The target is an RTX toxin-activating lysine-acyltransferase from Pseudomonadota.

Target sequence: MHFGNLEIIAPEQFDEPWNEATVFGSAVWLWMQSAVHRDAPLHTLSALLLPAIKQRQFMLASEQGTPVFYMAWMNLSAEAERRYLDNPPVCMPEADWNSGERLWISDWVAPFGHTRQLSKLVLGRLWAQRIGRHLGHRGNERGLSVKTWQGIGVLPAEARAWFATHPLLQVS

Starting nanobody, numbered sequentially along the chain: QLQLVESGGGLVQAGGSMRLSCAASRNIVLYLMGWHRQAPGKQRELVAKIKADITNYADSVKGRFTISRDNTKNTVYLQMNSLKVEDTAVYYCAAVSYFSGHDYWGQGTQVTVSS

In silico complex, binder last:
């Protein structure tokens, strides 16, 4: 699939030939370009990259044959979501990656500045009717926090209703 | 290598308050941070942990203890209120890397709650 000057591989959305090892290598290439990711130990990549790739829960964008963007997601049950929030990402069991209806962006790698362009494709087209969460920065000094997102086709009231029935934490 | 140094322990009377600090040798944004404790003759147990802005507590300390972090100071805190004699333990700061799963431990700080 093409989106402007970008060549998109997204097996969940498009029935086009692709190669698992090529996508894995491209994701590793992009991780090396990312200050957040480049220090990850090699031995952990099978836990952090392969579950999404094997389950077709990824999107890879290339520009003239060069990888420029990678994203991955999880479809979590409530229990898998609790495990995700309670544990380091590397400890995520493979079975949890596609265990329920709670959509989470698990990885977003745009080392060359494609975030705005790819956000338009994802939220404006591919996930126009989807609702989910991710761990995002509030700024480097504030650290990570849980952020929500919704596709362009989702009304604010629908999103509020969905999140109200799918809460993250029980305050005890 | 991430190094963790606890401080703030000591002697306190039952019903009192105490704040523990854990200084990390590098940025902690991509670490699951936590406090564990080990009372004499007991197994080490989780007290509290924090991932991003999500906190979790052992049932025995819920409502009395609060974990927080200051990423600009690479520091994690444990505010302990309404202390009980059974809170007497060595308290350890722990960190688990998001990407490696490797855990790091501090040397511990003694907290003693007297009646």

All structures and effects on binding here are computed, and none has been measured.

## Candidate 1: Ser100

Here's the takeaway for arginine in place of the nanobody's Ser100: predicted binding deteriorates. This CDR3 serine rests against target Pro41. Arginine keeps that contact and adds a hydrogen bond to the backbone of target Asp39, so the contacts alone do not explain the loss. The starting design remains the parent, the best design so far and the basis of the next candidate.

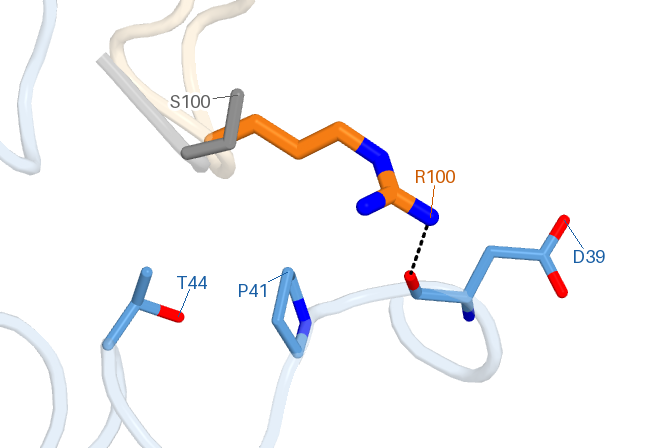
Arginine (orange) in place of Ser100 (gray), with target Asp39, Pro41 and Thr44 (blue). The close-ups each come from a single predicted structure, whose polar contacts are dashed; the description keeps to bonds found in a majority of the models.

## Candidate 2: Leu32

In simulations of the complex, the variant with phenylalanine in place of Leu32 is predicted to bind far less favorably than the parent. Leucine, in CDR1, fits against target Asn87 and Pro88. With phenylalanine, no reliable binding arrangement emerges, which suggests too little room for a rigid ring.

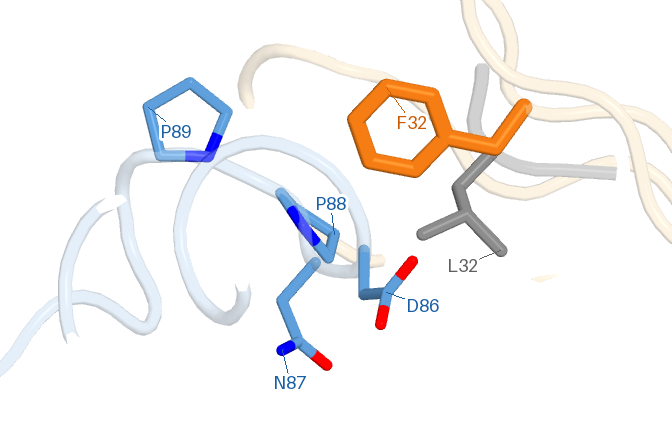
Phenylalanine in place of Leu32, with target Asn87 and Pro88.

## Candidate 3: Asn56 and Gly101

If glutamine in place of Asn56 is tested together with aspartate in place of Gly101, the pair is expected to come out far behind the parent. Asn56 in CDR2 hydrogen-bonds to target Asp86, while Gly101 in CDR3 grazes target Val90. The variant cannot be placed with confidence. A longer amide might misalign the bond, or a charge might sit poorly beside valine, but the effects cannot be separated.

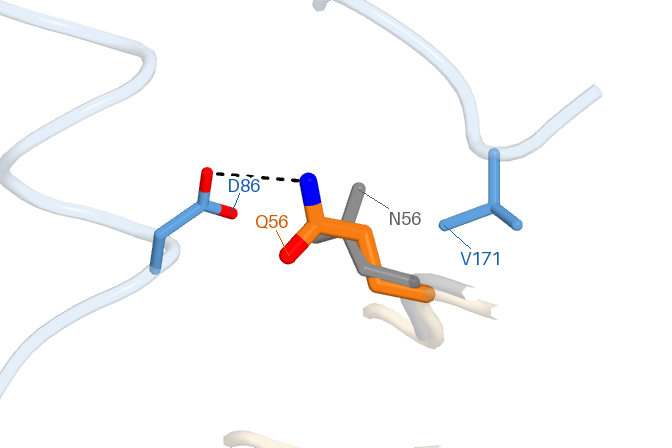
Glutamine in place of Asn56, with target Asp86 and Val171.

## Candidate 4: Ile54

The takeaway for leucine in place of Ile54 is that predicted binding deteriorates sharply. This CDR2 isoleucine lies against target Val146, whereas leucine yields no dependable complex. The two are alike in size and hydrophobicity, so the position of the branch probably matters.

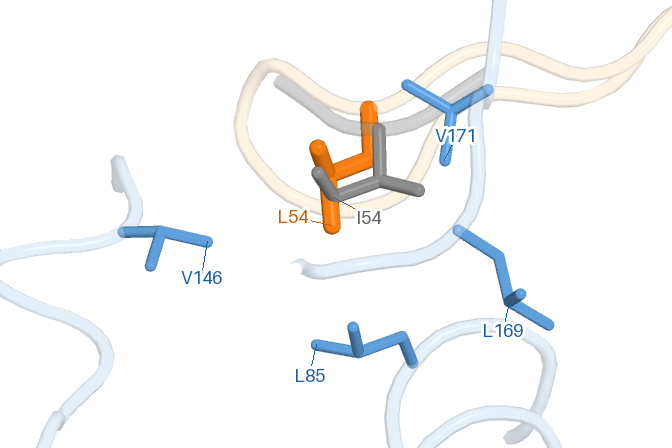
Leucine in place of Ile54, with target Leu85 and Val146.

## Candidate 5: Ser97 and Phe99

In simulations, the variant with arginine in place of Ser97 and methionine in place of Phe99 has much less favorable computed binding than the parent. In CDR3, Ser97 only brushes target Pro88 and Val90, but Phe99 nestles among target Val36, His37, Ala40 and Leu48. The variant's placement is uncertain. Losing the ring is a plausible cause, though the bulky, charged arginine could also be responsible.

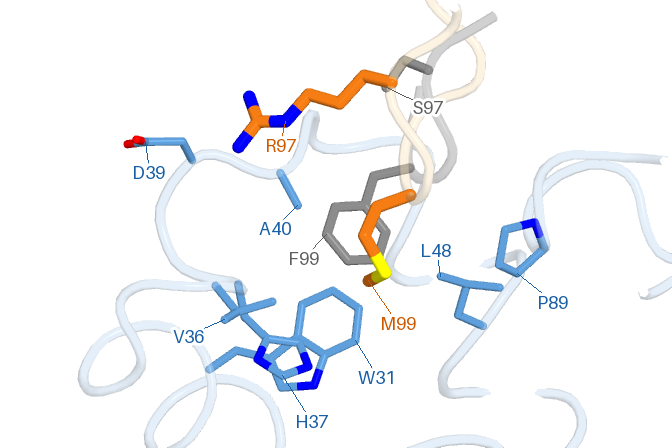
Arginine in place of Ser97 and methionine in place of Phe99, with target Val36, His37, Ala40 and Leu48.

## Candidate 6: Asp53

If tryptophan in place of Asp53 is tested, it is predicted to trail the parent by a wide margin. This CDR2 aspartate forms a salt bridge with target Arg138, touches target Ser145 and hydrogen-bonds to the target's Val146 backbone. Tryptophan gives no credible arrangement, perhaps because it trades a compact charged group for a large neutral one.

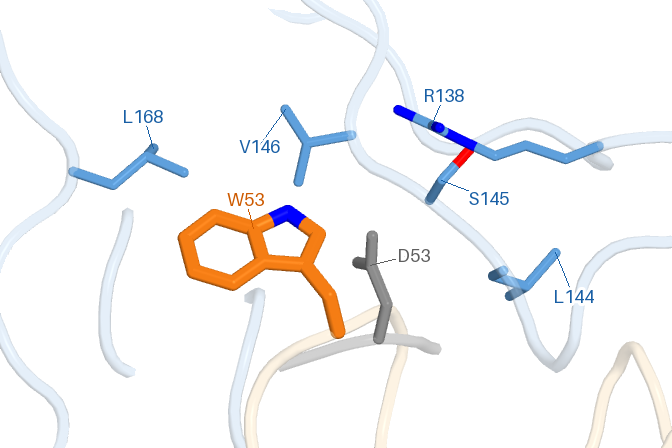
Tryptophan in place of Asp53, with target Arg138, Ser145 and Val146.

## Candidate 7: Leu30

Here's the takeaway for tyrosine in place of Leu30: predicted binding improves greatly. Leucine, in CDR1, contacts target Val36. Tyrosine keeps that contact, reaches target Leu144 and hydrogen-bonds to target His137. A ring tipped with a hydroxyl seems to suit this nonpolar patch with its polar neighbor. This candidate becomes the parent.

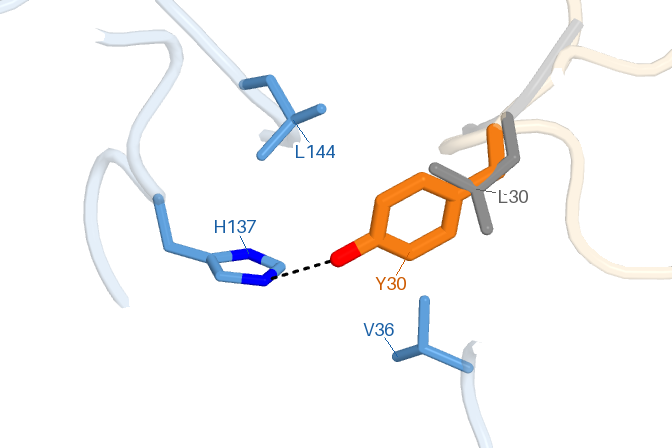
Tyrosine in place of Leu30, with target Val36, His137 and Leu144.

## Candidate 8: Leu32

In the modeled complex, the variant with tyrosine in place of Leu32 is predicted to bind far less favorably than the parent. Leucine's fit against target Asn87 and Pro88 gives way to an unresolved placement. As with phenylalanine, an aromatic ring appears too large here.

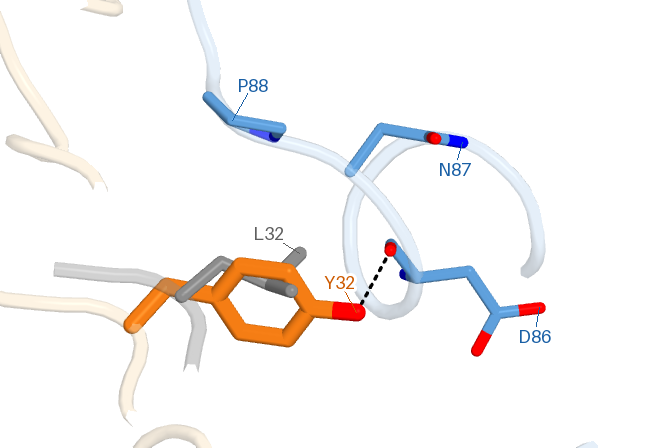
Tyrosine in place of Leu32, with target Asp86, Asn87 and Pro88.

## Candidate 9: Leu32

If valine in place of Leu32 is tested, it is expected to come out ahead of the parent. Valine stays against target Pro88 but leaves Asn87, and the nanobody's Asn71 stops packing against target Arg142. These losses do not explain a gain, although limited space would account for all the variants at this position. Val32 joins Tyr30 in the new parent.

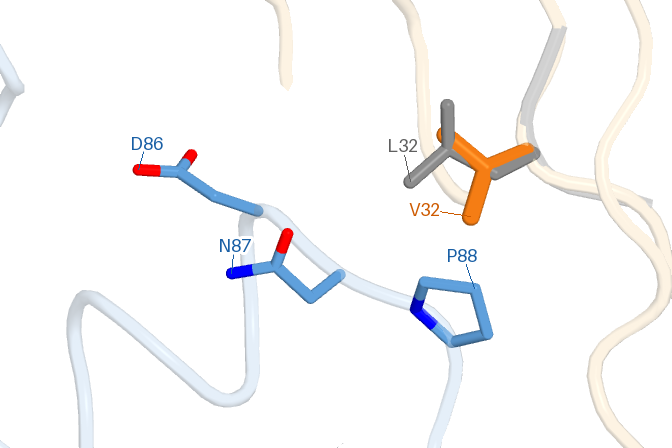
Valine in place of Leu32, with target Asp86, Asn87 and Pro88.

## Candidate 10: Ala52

TASK OBJECTIVE »
Everything from the line containing "## Candidate 7: Leu30" through the last line of the entries is to be output exactly as written, minus any pictures.

RESULT OF THIS EXERCISE »
## Candidate 7: Leu30

Here's the takeaway for tyrosine in place of Leu30: predicted binding improves greatly. Leucine, in CDR1, contacts target Val36. Tyrosine keeps that contact, reaches target Leu144 and hydrogen-bonds to target His137. A ring tipped with a hydroxyl seems to suit this nonpolar patch with its polar neighbor. This candidate becomes the parent.

Tyrosine in place of Leu30, with target Val36, His137 and Leu144.

## Candidate 8: Leu32

In the modeled complex, the variant with tyrosine in place of Leu32 is predicted to bind far less favorably than the parent. Leucine's fit against target Asn87 and Pro88 gives way to an unresolved placement. As with phenylalanine, an aromatic ring appears too large here.

Tyrosine in place of Leu32, with target Asp86, Asn87 and Pro88.

## Candidate 9: Leu32

If valine in place of Leu32 is tested, it is expected to come out ahead of the parent. Valine stays against target Pro88 but leaves Asn87, and the nanobody's Asn71 stops packing against target Arg142. These losses do not explain a gain, although limited space would account for all the variants at this position. Val32 joins Tyr30 in the new parent.

Valine in place of Leu32, with target Asp86, Asn87 and Pro88.

## Candidate 10: Ala52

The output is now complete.